Aim of the exercise >> Take the material below and restate it word for word, stopping after the line in which "Predicted complex (target, then" occurs.

═════ Record excerpts ═════

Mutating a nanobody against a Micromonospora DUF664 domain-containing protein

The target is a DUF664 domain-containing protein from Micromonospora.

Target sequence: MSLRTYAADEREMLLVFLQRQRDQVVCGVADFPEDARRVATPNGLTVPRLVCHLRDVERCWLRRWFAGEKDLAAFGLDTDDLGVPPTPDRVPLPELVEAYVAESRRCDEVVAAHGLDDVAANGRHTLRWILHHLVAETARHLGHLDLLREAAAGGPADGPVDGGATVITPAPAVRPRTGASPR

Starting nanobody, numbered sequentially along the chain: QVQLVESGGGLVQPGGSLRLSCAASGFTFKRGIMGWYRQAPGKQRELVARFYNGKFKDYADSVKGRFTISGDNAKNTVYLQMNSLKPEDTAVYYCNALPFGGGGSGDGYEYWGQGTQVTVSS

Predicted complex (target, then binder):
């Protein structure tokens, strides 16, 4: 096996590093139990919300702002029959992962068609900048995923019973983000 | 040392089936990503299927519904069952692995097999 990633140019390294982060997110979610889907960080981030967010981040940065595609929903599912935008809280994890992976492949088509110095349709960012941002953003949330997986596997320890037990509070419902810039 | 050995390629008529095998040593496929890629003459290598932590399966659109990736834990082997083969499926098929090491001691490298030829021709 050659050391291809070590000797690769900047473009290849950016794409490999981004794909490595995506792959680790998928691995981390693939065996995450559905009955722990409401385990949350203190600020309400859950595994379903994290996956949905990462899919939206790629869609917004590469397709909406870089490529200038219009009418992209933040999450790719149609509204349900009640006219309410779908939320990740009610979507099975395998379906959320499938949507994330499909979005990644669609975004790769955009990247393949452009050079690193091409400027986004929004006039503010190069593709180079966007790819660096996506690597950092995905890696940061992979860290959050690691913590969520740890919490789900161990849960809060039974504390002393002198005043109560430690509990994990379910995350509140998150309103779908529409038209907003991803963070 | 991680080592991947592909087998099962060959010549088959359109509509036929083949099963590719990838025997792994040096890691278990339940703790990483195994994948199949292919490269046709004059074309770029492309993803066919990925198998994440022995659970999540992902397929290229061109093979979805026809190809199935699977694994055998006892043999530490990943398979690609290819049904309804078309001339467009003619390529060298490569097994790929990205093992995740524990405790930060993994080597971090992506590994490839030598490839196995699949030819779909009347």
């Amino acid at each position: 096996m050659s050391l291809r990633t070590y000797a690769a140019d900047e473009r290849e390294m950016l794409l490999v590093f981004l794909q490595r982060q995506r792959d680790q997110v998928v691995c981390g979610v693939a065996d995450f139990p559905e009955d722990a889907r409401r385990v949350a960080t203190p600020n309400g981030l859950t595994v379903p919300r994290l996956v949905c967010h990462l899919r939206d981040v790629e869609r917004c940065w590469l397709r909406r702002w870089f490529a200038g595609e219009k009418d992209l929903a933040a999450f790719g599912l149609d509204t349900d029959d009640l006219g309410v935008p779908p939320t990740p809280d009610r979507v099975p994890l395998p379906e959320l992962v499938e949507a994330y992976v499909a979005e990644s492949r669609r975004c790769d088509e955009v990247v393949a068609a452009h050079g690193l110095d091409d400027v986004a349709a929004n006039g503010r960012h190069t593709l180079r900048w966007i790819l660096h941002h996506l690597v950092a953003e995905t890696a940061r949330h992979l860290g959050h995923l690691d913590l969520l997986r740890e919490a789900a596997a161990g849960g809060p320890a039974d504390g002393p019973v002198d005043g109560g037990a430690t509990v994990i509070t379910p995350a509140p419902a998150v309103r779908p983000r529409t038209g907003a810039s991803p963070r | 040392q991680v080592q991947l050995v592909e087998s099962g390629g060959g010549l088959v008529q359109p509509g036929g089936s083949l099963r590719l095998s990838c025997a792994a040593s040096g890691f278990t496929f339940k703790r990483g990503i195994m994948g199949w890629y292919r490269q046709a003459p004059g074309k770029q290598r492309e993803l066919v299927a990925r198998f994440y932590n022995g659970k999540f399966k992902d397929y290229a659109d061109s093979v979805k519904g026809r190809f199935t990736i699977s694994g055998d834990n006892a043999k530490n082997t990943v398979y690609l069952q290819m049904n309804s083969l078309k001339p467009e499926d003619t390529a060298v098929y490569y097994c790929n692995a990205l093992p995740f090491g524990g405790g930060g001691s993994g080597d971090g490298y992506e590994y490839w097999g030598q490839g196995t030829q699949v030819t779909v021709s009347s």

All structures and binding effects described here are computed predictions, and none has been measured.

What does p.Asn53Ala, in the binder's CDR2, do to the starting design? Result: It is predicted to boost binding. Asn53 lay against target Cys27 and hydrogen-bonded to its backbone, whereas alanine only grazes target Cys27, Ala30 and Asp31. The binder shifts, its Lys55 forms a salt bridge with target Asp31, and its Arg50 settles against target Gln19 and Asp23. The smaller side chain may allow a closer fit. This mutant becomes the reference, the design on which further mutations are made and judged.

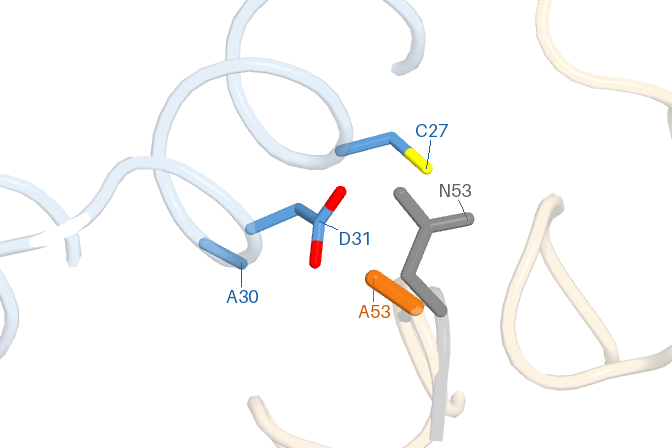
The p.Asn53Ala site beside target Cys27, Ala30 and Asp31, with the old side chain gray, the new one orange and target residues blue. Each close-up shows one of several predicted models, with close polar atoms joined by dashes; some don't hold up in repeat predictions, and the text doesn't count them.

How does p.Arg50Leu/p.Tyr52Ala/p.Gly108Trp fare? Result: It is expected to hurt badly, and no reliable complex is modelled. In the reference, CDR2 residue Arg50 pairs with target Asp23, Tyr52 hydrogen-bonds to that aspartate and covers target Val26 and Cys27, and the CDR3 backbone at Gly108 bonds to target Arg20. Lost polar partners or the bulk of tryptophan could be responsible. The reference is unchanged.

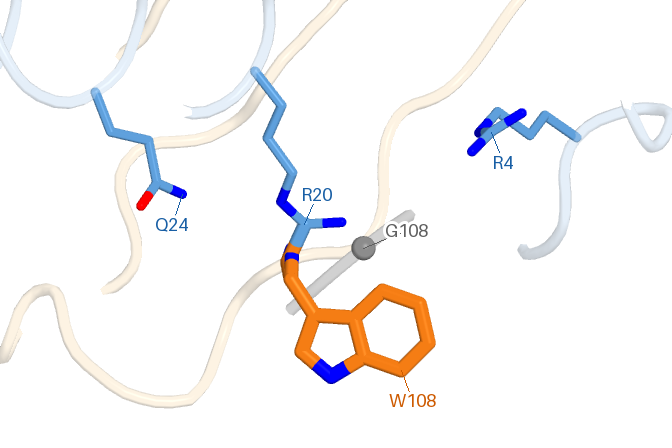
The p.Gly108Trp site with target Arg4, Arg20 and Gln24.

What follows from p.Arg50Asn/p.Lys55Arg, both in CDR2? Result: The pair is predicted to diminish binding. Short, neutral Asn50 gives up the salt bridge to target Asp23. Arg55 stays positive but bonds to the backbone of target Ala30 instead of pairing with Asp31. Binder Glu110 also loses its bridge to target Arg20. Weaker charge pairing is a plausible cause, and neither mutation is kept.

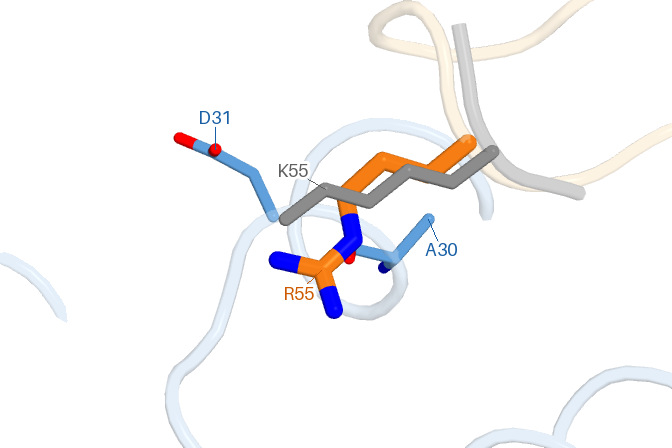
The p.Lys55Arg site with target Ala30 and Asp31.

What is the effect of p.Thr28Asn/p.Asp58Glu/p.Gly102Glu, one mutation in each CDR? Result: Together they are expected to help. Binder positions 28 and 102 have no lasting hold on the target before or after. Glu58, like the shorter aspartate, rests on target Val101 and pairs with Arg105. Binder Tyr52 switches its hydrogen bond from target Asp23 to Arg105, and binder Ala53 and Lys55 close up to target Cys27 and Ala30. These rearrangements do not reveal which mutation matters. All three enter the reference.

═════

Response to the exercise >>
Mutating a nanobody against a Micromonospora DUF664 domain-containing protein

The target is a DUF664 domain-containing protein from Micromonospora.

Target sequence: MSLRTYAADEREMLLVFLQRQRDQVVCGVADFPEDARRVATPNGLTVPRLVCHLRDVERCWLRRWFAGEKDLAAFGLDTDDLGVPPTPDRVPLPELVEAYVAESRRCDEVVAAHGLDDVAANGRHTLRWILHHLVAETARHLGHLDLLREAAAGGPADGPVDGGATVITPAPAVRPRTGASPR

Starting nanobody, numbered sequentially along the chain: QVQLVESGGGLVQPGGSLRLSCAASGFTFKRGIMGWYRQAPGKQRELVARFYNGKFKDYADSVKGRFTISGDNAKNTVYLQMNSLKPEDTAVYYCNALPFGGGGSGDGYEYWGQGTQVTVSS

Predicted complex (target, then binder):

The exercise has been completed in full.